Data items
-*-
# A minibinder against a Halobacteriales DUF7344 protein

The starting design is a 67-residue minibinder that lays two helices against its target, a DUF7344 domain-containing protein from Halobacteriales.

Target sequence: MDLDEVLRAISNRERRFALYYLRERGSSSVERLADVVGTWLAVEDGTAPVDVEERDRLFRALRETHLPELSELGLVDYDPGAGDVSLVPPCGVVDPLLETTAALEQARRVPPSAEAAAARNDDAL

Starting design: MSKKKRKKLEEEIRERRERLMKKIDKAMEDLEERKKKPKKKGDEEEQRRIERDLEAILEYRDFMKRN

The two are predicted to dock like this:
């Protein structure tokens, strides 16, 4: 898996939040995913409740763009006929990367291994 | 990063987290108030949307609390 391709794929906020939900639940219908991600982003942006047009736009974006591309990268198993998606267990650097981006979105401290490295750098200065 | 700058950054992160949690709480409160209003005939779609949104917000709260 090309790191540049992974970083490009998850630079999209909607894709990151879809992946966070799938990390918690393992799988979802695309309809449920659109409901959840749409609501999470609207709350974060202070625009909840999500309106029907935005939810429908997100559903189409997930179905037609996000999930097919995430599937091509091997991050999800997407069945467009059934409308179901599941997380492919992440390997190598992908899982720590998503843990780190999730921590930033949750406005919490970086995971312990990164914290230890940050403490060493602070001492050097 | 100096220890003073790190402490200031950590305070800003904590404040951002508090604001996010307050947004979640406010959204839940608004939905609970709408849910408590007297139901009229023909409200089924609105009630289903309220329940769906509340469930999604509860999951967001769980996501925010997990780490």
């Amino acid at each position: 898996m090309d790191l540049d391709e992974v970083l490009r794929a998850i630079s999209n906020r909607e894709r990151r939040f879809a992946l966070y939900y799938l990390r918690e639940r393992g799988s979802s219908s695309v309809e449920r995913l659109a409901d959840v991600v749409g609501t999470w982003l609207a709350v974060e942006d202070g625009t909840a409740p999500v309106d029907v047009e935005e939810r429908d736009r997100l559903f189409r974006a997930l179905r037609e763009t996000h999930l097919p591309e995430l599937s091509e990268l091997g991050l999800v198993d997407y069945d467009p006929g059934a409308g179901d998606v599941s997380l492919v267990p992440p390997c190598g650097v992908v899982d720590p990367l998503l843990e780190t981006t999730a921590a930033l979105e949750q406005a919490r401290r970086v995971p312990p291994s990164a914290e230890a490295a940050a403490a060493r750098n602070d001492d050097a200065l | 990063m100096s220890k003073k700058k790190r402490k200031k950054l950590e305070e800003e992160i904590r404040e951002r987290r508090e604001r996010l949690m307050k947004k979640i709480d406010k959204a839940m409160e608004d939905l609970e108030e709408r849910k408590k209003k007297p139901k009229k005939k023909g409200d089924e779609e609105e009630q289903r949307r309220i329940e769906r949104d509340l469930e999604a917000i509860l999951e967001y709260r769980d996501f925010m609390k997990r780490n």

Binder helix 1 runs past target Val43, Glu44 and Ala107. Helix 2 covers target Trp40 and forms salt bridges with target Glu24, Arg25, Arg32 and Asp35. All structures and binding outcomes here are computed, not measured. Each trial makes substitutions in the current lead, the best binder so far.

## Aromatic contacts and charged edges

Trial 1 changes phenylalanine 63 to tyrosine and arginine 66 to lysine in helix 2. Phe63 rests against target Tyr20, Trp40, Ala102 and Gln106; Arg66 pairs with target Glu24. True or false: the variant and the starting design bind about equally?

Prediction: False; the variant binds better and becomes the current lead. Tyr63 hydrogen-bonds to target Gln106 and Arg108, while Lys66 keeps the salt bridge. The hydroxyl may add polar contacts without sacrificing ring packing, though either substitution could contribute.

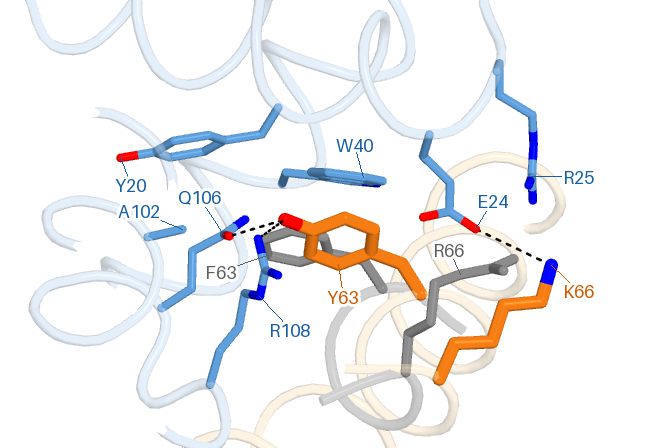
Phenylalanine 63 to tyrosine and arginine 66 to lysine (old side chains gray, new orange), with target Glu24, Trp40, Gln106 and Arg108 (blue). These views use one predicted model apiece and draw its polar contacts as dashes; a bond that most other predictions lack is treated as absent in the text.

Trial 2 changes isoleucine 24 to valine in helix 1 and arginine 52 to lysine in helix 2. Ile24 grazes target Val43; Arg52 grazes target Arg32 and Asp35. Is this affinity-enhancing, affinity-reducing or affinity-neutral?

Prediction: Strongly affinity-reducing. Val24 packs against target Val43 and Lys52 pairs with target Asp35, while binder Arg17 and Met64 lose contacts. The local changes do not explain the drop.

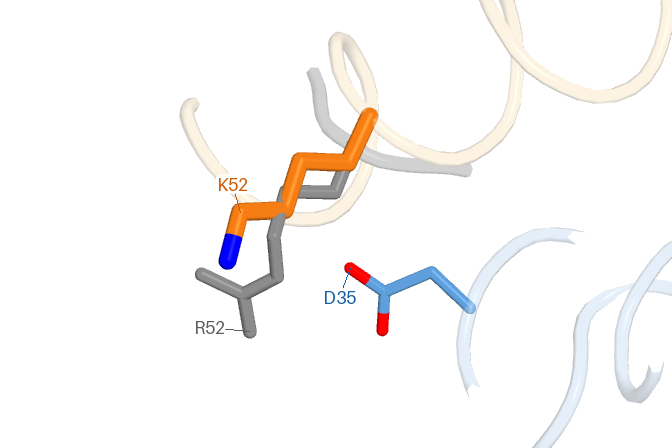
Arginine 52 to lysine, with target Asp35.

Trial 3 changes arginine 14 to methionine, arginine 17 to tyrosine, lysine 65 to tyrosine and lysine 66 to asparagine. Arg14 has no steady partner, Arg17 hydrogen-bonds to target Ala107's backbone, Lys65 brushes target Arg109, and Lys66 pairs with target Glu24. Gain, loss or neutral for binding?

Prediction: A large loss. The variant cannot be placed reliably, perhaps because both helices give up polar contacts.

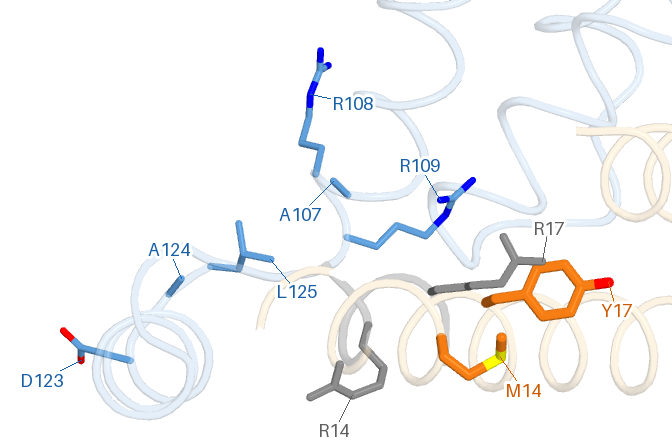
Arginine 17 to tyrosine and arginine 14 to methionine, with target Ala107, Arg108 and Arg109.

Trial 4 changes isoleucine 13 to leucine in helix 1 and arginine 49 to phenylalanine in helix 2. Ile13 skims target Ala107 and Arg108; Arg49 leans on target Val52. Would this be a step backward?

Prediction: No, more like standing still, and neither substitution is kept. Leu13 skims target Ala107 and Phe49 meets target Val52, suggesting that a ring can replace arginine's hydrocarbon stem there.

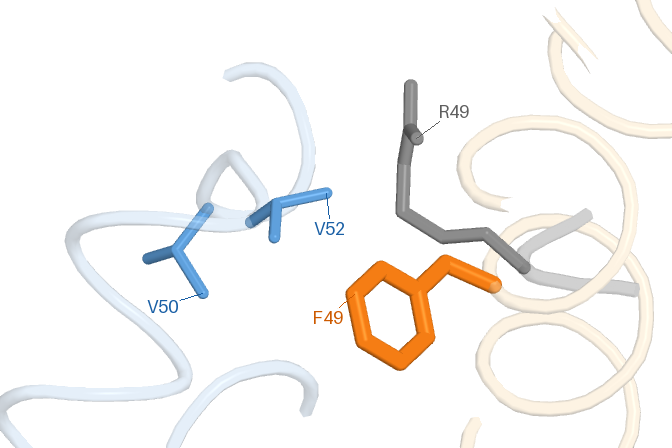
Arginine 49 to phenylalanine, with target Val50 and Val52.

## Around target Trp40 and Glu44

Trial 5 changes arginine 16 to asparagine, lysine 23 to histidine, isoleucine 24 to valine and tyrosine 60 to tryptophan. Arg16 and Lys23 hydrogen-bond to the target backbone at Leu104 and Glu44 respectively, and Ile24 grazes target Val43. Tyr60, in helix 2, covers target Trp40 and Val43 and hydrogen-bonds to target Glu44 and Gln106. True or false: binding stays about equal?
-*-
**TASK DETAILS:** From the line that includes "Trial 4 changes" on down to the last line of the entries above, set down each line exactly, leaving out the pictures.

**ANSWER TO THIS EXERCISE:**
Trial 4 changes isoleucine 13 to leucine in helix 1 and arginine 49 to phenylalanine in helix 2. Ile13 skims target Ala107 and Arg108; Arg49 leans on target Val52. Would this be a step backward?

Prediction: No, more like standing still, and neither substitution is kept. Leu13 skims target Ala107 and Phe49 meets target Val52, suggesting that a ring can replace arginine's hydrocarbon stem there.

Arginine 49 to phenylalanine, with target Val50 and Val52.

## Around target Trp40 and Glu44

Trial 5 changes arginine 16 to asparagine, lysine 23 to histidine, isoleucine 24 to valine and tyrosine 60 to tryptophan. Arg16 and Lys23 hydrogen-bond to the target backbone at Leu104 and Glu44 respectively, and Ile24 grazes target Val43. Tyr60, in helix 2, covers target Trp40 and Val43 and hydrogen-bonds to target Glu44 and Gln106. True or false: binding stays about equal?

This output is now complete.